_Task to complete_.
In the records below, find the line containing "L31Q/R35W near target"; give it again exactly, along with every line that follows, and nothing else.

[Stored items]
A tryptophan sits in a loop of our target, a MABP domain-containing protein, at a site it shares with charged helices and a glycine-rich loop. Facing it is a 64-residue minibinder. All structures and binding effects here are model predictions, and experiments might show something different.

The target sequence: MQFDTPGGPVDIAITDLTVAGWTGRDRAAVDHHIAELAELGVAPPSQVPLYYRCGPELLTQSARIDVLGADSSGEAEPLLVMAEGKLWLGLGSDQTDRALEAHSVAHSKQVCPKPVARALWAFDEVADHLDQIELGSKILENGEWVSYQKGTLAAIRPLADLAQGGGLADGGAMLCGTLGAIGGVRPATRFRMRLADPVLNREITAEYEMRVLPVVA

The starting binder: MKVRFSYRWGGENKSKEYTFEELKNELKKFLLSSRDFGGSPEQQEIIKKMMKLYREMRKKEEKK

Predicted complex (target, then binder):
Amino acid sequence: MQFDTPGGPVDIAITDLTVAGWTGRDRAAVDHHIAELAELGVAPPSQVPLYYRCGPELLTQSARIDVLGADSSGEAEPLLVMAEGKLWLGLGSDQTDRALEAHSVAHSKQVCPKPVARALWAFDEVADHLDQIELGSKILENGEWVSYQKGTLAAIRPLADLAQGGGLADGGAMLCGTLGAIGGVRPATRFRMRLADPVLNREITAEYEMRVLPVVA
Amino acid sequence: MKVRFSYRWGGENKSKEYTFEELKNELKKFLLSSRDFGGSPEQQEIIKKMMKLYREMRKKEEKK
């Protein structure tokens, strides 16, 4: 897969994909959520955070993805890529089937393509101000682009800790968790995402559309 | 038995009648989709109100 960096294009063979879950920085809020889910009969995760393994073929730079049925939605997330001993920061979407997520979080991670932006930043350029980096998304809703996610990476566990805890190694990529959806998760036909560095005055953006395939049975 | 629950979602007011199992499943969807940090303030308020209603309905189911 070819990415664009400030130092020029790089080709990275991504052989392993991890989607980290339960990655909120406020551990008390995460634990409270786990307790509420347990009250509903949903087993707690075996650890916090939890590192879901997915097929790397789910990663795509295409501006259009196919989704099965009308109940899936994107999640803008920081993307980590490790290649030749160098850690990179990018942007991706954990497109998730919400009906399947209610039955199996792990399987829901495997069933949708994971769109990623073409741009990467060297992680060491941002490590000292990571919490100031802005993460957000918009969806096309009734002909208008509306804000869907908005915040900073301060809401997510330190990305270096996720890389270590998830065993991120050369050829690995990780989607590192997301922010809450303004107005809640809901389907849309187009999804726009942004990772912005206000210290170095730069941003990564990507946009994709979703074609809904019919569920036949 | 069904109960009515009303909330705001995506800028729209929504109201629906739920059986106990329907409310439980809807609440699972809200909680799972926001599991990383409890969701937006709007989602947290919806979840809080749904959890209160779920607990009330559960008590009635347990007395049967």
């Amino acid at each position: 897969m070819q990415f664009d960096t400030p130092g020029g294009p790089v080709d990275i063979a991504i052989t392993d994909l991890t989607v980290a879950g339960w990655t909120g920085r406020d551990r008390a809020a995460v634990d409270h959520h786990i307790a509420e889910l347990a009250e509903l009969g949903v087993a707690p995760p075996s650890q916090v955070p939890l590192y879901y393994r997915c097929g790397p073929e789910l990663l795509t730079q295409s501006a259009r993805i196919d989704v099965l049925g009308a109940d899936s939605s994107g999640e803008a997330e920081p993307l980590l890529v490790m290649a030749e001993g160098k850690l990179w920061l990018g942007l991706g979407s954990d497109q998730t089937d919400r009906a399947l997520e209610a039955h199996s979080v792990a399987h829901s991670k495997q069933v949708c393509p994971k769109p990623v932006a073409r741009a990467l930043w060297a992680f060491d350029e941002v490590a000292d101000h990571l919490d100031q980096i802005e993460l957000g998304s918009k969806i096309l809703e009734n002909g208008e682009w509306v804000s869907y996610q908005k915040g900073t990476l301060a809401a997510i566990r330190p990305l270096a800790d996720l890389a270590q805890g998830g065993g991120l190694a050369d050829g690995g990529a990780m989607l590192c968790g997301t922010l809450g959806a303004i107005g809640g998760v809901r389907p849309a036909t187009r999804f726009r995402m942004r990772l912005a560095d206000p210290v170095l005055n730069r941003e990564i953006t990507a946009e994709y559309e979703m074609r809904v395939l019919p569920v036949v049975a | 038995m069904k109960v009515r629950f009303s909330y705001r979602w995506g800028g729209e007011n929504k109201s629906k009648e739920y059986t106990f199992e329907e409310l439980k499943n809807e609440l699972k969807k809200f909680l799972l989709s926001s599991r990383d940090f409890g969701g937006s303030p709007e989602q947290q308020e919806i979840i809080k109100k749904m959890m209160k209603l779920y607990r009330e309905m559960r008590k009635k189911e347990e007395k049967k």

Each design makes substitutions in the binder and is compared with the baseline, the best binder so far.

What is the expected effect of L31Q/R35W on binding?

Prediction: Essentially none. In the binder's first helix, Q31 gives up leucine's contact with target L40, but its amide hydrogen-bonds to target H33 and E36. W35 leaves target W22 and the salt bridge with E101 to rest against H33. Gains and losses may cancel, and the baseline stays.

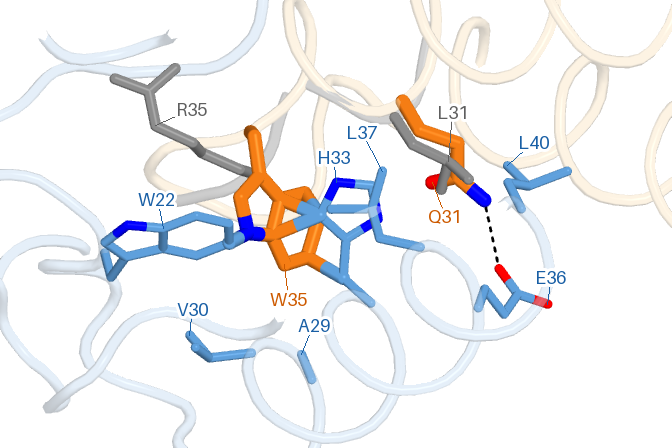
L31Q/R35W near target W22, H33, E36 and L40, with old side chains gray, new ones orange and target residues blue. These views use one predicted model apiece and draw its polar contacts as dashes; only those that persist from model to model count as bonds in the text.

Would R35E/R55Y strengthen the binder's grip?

_Problem solution_.
L31Q/R35W near target W22, H33, E36 and L40, with old side chains gray, new ones orange and target residues blue. These views use one predicted model apiece and draw its polar contacts as dashes; only those that persist from model to model count as bonds in the text.

Would R35E/R55Y strengthen the binder's grip?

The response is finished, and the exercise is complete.